Page of MarfSalvador's best tweets

@MarfSalvador : [restaurant] date: you wanna split the bill? me: don't be silly! date: oh wow thank you me: for what?

@MarfSalvador: her: cute dog, what's his name?
me: this is indiana jones
her: oh cool from raiders of the lost ark!
me: no [picking up poop] he's not been in any movies

@MarfSalvador: [after giving cpr]
him: ʸᵒᵘ ˢᵃᵛᵉᵈ ᵐʸ ˡᶦᶠᵉ
me: lol
him: ʷʰᵃᵗ ᵗʰᵉ ʰᵉˡˡ
me: I inhaled helium first

@MarfSalvador: me: [lays trail of petals directly to the bed] she’ll love this

midwife: she won’t

@MarfSalvador: me: [playing musical chairs]
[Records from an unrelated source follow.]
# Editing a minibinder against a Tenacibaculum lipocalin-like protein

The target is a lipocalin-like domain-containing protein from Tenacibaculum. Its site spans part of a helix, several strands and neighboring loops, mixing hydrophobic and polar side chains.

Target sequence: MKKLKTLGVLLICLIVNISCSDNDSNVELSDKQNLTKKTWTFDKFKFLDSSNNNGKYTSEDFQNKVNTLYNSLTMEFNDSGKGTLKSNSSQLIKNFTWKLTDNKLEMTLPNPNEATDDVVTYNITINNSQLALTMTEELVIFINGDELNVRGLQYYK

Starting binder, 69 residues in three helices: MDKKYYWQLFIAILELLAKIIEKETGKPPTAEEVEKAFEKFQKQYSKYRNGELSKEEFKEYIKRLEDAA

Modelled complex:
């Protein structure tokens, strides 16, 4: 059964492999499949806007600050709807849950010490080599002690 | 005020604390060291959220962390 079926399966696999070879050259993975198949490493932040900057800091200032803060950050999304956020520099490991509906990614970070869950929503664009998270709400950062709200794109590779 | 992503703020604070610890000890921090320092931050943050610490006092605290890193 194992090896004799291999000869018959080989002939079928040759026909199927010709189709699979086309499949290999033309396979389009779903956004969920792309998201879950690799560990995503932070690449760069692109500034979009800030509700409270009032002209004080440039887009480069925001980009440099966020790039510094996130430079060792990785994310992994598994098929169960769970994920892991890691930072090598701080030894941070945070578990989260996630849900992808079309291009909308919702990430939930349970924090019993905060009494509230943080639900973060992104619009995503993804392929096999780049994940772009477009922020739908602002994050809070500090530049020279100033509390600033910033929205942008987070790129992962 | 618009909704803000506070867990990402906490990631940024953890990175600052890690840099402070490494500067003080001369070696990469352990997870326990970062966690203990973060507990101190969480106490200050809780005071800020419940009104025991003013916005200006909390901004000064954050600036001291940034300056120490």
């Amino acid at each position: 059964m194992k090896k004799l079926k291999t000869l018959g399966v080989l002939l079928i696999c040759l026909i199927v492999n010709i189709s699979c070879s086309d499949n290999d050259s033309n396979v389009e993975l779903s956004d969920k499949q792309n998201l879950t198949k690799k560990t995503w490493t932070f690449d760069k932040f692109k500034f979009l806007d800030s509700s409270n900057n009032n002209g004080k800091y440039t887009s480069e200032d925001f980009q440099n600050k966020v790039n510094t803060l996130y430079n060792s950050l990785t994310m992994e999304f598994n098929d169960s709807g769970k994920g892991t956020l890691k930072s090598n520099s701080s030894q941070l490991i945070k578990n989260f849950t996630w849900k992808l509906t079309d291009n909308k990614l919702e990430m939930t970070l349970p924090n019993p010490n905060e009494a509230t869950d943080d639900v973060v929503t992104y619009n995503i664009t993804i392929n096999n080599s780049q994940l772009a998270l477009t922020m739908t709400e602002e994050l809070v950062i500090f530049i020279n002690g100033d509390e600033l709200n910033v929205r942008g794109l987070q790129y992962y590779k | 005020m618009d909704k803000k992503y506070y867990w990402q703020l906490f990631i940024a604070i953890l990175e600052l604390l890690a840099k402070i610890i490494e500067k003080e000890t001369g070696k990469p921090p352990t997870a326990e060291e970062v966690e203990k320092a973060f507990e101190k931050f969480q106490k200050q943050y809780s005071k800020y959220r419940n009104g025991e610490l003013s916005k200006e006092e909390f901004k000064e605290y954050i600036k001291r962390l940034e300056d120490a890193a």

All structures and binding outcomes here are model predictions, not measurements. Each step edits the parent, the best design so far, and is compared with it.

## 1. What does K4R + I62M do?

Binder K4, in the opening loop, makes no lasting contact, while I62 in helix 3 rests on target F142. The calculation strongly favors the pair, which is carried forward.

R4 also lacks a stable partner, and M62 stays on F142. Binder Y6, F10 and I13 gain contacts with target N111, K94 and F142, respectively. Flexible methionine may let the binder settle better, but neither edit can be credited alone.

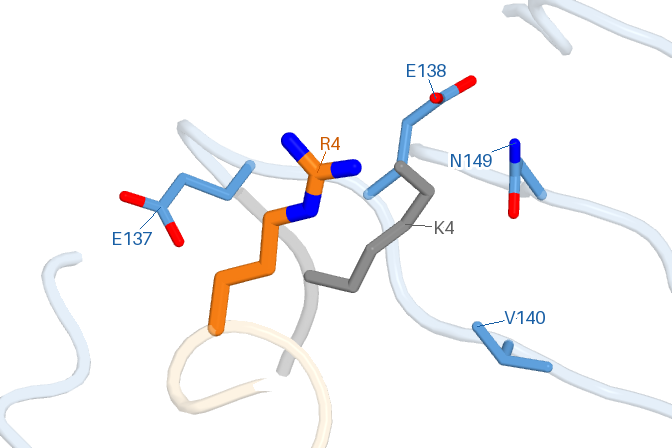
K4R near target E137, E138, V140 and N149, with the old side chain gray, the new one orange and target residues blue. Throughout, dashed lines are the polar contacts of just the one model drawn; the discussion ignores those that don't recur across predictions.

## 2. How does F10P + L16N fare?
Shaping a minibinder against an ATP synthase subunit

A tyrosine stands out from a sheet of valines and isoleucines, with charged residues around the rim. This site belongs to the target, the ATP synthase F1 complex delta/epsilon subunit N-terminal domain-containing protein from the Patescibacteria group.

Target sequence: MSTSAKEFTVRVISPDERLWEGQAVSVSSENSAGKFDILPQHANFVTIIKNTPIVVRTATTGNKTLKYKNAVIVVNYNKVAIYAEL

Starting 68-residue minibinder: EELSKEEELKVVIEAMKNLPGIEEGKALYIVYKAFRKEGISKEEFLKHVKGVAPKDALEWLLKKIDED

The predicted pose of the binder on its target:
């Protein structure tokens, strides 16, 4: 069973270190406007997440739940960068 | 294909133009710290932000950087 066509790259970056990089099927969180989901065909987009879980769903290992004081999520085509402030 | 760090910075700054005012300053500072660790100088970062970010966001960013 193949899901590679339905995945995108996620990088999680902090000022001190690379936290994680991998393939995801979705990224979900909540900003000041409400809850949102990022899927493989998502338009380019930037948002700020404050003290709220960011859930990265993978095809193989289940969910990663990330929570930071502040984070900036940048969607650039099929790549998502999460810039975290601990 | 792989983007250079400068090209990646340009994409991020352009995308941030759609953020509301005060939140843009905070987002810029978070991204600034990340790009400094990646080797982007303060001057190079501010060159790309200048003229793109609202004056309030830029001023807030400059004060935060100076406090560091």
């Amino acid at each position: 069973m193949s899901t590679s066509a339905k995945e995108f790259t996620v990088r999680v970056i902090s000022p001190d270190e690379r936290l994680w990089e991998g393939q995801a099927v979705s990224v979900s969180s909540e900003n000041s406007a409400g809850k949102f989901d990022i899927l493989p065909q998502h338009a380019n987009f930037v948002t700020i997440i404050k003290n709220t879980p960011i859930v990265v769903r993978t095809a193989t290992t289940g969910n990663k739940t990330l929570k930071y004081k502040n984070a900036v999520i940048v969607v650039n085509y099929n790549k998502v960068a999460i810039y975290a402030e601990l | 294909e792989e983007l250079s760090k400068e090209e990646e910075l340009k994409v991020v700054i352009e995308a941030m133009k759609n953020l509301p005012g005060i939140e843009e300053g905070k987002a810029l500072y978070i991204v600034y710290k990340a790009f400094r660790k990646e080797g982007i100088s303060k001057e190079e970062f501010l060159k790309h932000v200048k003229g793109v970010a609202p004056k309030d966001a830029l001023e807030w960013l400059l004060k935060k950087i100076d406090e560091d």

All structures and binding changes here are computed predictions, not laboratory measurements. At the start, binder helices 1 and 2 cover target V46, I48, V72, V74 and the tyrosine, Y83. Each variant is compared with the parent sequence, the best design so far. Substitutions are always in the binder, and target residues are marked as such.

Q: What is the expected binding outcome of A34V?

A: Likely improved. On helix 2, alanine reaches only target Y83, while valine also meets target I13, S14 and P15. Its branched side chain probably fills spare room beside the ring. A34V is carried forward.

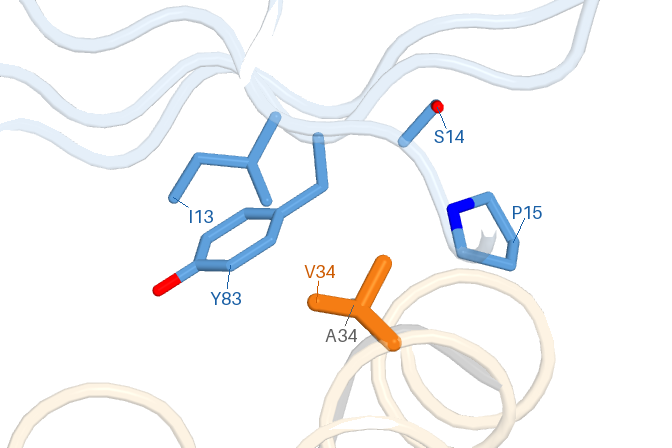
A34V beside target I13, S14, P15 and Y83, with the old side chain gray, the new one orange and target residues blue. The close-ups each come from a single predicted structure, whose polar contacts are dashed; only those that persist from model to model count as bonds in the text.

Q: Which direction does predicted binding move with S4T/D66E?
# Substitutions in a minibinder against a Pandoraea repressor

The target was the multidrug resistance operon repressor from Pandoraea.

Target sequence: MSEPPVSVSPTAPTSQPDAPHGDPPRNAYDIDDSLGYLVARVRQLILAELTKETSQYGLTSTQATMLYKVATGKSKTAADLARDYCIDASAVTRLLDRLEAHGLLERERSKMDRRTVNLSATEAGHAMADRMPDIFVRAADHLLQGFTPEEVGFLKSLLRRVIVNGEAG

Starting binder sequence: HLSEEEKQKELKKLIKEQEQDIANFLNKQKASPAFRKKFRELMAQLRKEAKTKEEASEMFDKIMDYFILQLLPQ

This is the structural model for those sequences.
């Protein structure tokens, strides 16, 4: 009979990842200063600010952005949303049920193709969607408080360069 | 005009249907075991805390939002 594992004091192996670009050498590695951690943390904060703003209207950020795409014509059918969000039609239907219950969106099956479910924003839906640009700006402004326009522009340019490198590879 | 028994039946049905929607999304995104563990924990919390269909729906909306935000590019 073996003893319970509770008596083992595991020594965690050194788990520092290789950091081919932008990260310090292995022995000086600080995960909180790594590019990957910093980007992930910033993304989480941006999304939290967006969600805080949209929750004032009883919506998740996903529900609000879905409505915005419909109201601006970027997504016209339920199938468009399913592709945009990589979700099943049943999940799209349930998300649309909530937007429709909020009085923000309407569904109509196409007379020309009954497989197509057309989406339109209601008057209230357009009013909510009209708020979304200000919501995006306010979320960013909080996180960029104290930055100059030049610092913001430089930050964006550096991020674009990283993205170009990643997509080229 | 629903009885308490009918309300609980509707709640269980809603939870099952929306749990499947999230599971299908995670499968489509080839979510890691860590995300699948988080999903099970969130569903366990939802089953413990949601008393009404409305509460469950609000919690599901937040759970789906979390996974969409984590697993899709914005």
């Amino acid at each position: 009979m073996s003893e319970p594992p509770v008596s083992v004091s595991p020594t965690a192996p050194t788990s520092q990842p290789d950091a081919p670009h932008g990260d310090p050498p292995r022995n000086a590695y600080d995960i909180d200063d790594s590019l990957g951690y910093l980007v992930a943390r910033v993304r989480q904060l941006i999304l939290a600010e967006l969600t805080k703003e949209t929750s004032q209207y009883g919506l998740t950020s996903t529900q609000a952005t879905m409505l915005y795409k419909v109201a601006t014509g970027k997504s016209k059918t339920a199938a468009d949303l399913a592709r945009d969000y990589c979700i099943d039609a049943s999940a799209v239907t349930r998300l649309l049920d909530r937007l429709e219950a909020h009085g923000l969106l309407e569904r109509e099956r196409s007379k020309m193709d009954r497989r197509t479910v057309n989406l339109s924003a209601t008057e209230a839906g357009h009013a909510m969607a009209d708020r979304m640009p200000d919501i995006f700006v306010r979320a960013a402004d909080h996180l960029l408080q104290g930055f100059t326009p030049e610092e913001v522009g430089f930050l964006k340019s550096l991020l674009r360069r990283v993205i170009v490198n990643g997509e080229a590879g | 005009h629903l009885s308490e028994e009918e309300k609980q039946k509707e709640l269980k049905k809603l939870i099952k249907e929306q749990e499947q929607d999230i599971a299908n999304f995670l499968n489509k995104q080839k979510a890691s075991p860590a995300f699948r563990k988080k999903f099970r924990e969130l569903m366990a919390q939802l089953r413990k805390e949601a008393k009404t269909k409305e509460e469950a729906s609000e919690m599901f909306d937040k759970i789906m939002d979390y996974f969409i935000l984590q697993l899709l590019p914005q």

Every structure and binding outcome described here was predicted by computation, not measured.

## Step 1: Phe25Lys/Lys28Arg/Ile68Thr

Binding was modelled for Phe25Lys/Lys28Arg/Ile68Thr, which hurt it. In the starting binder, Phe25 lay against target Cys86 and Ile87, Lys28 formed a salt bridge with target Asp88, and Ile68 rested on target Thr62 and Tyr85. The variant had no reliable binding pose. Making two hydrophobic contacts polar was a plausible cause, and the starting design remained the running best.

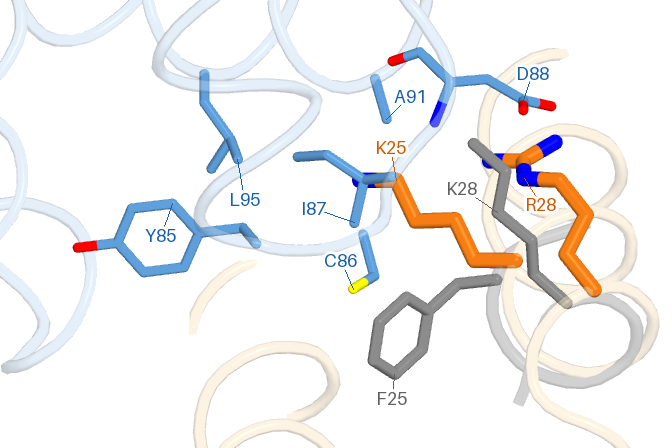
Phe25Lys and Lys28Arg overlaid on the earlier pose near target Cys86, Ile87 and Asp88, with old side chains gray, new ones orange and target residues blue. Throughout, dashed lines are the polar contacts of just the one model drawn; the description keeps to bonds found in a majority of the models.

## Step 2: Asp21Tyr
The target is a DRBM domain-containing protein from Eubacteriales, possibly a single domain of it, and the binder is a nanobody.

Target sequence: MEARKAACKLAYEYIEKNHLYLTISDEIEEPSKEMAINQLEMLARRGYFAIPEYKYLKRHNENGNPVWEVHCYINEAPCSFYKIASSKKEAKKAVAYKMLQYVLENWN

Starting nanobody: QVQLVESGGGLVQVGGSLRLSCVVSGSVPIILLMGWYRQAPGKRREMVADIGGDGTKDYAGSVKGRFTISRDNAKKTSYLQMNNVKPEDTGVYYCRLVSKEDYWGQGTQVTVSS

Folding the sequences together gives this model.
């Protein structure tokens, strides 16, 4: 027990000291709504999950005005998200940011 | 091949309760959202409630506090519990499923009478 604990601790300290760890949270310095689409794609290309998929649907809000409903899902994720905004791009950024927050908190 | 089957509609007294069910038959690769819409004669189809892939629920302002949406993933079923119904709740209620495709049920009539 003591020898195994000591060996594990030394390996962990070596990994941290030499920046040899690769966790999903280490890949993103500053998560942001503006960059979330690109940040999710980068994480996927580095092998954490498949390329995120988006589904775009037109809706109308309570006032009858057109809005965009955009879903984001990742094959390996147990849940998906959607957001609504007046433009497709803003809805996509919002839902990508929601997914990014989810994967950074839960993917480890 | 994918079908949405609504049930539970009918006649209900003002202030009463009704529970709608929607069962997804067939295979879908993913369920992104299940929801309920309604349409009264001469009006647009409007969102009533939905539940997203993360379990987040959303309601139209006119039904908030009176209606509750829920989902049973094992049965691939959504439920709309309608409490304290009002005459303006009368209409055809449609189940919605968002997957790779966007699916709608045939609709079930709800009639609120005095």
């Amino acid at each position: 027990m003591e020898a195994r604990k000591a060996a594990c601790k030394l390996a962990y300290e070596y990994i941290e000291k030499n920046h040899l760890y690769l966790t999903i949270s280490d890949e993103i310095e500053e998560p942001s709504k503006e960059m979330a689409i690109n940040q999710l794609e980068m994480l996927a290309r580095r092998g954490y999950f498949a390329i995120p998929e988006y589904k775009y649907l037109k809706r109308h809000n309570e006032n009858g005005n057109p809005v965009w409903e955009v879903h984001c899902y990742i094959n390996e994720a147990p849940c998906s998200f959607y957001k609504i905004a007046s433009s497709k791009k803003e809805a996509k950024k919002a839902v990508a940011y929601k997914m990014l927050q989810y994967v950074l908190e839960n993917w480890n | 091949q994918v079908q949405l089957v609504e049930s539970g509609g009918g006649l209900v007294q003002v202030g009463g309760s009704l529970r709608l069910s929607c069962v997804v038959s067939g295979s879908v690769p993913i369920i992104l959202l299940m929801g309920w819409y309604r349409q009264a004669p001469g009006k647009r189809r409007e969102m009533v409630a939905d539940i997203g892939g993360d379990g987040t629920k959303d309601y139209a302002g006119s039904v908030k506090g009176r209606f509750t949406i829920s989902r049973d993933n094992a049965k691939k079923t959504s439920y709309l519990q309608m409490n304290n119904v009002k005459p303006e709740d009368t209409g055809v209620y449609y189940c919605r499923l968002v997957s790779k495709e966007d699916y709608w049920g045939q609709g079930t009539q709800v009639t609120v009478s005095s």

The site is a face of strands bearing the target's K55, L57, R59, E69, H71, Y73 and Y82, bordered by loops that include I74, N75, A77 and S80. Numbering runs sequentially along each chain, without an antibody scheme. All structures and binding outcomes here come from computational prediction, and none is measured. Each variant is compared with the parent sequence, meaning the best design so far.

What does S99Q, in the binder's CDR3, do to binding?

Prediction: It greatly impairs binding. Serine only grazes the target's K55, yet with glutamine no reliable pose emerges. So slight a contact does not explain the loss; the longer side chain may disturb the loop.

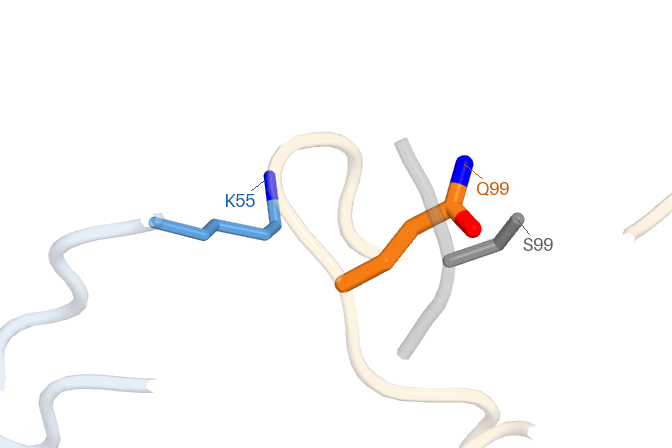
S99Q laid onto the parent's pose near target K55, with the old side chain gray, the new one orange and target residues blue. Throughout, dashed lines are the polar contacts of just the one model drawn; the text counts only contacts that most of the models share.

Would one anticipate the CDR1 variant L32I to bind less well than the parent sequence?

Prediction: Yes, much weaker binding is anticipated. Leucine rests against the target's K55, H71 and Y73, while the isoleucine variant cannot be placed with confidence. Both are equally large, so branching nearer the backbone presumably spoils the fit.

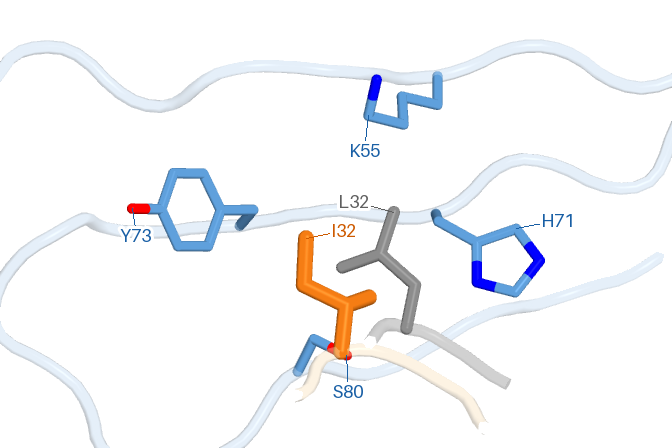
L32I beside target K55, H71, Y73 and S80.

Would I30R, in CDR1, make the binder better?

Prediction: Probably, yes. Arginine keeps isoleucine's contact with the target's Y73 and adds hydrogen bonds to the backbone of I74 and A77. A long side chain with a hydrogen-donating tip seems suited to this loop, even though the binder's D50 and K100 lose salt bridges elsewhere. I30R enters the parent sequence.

wife: have you tried learning an actual instrument?

@MarfSalvador: [calling my ex]
me: hey so I really hate how I left things with you
her: aww me too babe
me: so... yeah... can I come pick them up?

@MarfSalvador: me: where have you been? it's 5am!
wife: I'm having an affair
me: omg who is he? [excited] tell me eeeeverything!

@MarfSalvador: me: do you still remember your wedding vows?
wife: I do
me: [shaking head] no it was more than that

@MarfSalvador: date: are you looking for love?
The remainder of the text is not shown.